→ **WHAT TO PRODUCE**:
Once you have located the line containing "What is the site like?" in the material below, return it exactly along with each line after it through the line containing "User: What is".

→ **RAW DATA**:
============
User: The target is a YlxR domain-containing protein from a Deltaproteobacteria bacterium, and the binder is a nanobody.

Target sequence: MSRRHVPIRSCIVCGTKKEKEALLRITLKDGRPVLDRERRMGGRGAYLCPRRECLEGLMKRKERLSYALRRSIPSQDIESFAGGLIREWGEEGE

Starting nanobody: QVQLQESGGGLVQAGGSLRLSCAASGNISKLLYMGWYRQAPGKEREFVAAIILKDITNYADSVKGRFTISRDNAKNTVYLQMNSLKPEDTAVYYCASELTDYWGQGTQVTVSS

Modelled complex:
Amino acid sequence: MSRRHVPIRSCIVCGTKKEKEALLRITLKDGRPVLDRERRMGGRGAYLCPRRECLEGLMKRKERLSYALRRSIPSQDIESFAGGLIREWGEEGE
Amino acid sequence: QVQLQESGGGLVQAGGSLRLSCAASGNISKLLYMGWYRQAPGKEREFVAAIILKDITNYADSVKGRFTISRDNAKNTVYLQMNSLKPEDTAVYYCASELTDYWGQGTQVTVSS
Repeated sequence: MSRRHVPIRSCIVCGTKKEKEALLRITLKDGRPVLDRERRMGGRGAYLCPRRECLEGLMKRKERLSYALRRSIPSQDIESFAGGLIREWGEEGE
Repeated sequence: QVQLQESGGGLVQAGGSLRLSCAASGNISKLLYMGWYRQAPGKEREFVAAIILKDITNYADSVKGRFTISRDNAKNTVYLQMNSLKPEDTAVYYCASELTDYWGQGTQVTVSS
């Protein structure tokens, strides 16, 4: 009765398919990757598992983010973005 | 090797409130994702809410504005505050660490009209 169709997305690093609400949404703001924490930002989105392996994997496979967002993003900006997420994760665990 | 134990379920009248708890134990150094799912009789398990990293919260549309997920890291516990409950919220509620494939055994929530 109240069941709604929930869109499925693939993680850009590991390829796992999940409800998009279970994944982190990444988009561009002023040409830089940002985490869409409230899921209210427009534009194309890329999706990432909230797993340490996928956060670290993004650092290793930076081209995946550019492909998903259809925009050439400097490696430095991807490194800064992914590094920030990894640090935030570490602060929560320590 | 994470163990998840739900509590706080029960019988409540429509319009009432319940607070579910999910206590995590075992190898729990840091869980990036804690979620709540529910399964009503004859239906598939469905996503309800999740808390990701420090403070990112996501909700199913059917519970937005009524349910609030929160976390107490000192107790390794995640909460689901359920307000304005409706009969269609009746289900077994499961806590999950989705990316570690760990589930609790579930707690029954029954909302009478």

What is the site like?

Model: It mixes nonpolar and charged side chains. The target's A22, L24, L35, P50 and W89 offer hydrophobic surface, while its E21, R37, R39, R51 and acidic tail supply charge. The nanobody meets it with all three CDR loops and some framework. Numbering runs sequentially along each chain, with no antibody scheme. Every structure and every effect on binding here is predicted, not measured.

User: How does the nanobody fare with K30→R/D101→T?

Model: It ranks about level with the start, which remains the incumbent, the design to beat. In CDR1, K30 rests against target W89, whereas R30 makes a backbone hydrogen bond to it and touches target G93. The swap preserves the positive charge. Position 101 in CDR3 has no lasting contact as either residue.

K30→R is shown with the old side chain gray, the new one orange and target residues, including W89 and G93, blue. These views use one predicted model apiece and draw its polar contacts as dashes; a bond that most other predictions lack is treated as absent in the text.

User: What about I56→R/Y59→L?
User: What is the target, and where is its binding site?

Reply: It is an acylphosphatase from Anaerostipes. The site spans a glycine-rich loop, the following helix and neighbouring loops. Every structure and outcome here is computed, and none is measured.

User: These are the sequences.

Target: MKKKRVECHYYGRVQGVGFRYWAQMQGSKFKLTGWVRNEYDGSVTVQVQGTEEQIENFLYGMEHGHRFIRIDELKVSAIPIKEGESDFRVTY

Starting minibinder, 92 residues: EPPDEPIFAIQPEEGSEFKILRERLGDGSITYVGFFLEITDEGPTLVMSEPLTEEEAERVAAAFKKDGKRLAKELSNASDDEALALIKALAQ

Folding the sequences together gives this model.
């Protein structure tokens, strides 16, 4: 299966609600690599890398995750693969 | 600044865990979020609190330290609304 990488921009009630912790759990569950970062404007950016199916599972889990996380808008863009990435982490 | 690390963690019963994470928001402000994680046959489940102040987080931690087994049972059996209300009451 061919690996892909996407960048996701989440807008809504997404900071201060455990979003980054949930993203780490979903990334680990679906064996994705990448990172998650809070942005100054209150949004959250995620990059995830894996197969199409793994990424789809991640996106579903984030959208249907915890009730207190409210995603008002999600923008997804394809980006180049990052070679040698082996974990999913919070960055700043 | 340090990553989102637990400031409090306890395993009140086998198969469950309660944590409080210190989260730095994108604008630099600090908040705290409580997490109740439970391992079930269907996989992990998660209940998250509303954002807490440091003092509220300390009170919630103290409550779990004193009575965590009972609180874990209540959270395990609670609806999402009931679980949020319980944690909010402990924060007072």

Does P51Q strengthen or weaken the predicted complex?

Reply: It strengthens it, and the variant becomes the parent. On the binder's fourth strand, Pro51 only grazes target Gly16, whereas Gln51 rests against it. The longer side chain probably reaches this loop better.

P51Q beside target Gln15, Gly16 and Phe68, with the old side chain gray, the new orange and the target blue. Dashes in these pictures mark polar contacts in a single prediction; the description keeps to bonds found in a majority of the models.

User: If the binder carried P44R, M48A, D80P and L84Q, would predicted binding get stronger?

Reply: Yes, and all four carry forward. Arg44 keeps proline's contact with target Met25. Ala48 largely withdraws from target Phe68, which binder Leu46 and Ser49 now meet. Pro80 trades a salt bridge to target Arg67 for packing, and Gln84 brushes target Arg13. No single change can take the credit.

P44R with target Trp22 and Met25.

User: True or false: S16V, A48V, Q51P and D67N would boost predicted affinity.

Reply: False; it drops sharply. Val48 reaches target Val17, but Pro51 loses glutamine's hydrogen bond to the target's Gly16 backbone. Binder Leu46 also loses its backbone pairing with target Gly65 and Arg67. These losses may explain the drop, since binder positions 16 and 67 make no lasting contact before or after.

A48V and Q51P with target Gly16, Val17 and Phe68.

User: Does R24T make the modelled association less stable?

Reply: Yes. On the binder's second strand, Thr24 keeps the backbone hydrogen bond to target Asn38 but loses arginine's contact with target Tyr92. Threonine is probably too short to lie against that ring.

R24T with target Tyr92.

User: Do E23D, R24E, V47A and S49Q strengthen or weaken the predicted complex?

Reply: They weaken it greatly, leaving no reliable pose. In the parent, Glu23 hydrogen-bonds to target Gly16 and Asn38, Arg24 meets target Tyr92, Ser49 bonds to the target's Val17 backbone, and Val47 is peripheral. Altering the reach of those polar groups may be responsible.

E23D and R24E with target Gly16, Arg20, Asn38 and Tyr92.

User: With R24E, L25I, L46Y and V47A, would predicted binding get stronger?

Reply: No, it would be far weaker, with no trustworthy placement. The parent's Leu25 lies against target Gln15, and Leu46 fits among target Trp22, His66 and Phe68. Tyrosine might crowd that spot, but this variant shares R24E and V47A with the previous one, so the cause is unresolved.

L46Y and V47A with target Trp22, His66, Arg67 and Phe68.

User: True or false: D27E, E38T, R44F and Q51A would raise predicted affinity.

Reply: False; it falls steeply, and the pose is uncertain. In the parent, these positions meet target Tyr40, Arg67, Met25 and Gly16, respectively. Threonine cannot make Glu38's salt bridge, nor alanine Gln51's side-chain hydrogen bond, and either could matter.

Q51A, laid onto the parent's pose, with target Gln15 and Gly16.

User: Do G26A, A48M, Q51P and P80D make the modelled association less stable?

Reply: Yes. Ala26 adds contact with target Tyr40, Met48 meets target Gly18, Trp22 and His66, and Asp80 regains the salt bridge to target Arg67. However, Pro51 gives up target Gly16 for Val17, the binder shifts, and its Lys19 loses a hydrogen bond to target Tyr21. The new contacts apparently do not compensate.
============
→ **ANSWER BELOW**:
What is the site like?

Model: It mixes nonpolar and charged side chains. The target's A22, L24, L35, P50 and W89 offer hydrophobic surface, while its E21, R37, R39, R51 and acidic tail supply charge. The nanobody meets it with all three CDR loops and some framework. Numbering runs sequentially along each chain, with no antibody scheme. Every structure and every effect on binding here is predicted, not measured.

User: How does the nanobody fare with K30→R/D101→T?

Model: It ranks about level with the start, which remains the incumbent, the design to beat. In CDR1, K30 rests against target W89, whereas R30 makes a backbone hydrogen bond to it and touches target G93. The swap preserves the positive charge. Position 101 in CDR3 has no lasting contact as either residue.

K30→R is shown with the old side chain gray, the new one orange and target residues, including W89 and G93, blue. These views use one predicted model apiece and draw its polar contacts as dashes; a bond that most other predictions lack is treated as absent in the text.

User: What about I56→R/Y59→L?
User: What is the target, and where is its binding site?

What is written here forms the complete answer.